Saved data entries:
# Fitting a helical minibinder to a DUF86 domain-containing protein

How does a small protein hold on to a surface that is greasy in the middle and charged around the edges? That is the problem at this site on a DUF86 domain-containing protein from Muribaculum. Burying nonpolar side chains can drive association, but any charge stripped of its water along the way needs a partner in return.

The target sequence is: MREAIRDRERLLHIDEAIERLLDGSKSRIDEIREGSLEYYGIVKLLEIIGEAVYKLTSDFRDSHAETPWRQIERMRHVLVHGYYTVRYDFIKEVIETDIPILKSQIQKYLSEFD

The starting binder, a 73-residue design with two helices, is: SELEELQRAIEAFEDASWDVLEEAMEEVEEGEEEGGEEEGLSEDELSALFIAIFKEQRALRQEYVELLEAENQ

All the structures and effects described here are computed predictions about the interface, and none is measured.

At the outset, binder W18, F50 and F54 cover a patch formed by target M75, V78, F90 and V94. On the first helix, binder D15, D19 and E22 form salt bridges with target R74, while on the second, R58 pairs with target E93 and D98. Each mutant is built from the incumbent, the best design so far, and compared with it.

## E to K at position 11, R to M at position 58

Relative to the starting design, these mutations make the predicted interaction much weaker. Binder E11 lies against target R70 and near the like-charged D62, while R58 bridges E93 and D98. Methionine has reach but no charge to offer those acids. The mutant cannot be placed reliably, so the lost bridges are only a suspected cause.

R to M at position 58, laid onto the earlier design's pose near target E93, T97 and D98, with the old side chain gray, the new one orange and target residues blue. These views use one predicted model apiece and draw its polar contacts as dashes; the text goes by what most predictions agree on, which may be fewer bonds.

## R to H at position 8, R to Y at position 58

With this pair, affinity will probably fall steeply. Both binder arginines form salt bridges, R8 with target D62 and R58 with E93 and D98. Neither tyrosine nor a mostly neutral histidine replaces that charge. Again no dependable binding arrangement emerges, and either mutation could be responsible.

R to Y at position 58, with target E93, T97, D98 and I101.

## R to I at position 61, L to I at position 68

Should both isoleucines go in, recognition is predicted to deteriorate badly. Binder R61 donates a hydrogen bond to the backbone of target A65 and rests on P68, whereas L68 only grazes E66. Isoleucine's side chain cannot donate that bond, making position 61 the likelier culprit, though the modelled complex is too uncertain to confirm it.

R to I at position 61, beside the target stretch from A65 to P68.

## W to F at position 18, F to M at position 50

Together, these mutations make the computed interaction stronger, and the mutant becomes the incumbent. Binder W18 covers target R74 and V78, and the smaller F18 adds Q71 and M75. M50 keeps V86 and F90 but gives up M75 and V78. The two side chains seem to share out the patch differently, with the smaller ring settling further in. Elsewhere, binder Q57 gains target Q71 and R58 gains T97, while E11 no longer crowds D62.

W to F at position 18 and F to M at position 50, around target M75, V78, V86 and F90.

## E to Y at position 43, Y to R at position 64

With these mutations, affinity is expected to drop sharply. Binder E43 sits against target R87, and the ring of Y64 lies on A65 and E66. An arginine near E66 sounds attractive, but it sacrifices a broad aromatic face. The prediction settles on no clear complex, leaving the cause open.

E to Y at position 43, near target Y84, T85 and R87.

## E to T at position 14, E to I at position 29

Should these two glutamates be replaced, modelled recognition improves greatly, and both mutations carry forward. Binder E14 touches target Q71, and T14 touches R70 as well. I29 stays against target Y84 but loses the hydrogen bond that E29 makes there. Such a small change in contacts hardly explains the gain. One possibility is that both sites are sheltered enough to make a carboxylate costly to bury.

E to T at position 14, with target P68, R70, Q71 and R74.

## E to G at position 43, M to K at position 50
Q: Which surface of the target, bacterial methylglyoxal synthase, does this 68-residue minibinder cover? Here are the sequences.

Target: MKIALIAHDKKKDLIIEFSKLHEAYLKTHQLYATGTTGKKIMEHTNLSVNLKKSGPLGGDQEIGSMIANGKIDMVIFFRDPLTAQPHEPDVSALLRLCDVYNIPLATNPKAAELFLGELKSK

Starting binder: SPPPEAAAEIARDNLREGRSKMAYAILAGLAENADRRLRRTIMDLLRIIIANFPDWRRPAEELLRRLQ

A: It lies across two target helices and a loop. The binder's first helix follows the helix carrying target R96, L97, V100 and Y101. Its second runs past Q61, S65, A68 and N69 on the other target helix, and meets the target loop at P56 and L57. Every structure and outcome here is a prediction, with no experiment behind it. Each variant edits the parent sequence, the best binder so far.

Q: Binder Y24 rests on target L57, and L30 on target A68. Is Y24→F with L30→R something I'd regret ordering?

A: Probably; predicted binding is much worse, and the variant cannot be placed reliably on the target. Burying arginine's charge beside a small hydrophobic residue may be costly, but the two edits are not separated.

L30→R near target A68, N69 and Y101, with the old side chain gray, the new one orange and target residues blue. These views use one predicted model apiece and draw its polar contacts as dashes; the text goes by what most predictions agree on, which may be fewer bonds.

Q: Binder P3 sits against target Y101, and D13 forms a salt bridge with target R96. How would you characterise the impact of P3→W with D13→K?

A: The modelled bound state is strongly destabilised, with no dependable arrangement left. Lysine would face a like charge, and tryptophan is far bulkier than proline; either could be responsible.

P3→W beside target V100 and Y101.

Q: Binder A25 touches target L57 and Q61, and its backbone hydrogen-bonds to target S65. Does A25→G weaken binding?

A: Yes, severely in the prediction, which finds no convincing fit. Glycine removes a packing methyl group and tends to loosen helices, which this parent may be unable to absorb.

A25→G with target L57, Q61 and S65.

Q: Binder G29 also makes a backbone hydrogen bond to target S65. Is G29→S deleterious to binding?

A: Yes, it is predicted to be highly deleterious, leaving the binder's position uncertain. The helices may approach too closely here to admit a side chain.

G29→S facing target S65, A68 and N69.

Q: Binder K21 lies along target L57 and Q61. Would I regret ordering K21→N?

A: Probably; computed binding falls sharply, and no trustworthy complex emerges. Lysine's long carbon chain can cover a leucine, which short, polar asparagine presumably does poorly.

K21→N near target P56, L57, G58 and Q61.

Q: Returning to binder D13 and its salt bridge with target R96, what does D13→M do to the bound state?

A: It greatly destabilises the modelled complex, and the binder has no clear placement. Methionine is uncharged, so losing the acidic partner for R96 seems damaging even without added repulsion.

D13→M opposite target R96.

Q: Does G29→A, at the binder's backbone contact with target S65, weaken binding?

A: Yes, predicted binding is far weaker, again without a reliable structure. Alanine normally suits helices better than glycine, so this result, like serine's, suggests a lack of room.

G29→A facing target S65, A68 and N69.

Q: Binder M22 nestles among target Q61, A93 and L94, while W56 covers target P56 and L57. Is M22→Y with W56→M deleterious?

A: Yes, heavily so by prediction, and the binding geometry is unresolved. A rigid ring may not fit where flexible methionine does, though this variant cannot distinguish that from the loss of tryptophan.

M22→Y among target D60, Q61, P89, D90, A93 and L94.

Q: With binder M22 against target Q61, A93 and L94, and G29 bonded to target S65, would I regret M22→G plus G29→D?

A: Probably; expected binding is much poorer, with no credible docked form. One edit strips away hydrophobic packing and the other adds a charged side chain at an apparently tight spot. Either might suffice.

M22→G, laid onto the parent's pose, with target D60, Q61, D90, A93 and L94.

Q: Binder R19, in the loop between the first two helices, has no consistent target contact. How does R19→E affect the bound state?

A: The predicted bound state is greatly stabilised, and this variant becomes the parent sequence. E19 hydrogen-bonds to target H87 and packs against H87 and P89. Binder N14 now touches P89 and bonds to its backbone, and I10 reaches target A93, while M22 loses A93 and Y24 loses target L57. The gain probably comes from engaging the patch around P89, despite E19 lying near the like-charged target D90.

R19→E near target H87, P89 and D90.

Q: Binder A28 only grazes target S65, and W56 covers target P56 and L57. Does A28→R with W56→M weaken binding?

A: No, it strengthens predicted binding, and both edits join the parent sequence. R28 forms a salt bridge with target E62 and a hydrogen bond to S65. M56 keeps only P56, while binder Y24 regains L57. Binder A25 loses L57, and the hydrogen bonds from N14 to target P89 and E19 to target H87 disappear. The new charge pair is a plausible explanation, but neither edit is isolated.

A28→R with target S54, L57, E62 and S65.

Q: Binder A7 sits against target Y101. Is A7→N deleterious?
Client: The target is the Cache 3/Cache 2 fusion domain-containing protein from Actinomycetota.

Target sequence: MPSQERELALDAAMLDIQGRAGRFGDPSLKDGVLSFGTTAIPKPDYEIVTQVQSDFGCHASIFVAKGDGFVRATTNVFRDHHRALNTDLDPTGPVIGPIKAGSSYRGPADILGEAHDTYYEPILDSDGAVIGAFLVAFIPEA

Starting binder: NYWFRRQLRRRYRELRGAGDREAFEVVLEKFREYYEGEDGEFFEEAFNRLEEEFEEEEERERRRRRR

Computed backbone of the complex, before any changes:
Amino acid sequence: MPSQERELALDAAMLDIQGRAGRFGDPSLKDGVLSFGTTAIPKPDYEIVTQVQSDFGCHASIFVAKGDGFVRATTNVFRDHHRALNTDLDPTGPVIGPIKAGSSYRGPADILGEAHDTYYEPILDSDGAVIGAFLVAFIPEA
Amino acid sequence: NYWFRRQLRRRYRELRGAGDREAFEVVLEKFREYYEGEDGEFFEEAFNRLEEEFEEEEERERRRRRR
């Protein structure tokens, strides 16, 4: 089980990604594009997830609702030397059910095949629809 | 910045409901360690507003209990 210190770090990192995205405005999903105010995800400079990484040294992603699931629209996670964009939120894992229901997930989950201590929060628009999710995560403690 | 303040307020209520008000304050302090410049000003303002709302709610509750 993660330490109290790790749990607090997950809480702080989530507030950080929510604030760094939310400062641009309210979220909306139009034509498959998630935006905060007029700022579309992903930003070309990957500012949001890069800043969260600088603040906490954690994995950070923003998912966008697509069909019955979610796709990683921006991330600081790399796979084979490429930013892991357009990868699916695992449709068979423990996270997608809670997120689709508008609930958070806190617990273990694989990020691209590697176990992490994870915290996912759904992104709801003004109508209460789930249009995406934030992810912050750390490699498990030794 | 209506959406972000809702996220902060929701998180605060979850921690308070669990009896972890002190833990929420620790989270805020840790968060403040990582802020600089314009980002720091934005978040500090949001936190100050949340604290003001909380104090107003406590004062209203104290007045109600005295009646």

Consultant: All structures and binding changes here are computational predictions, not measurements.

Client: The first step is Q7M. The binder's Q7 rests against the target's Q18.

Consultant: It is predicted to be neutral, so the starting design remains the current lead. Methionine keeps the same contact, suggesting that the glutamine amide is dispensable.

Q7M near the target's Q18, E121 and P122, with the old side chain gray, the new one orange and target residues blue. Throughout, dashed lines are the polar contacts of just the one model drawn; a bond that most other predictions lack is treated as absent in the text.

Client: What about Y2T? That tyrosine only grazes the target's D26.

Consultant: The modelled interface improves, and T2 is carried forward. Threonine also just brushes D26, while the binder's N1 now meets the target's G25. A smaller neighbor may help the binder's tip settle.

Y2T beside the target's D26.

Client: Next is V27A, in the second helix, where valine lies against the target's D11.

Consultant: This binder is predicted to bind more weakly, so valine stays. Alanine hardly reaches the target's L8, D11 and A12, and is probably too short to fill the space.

Directions for this task:
I'd like the number of lines above that contain the word "edits", and nothing besides that number.

The answer:
3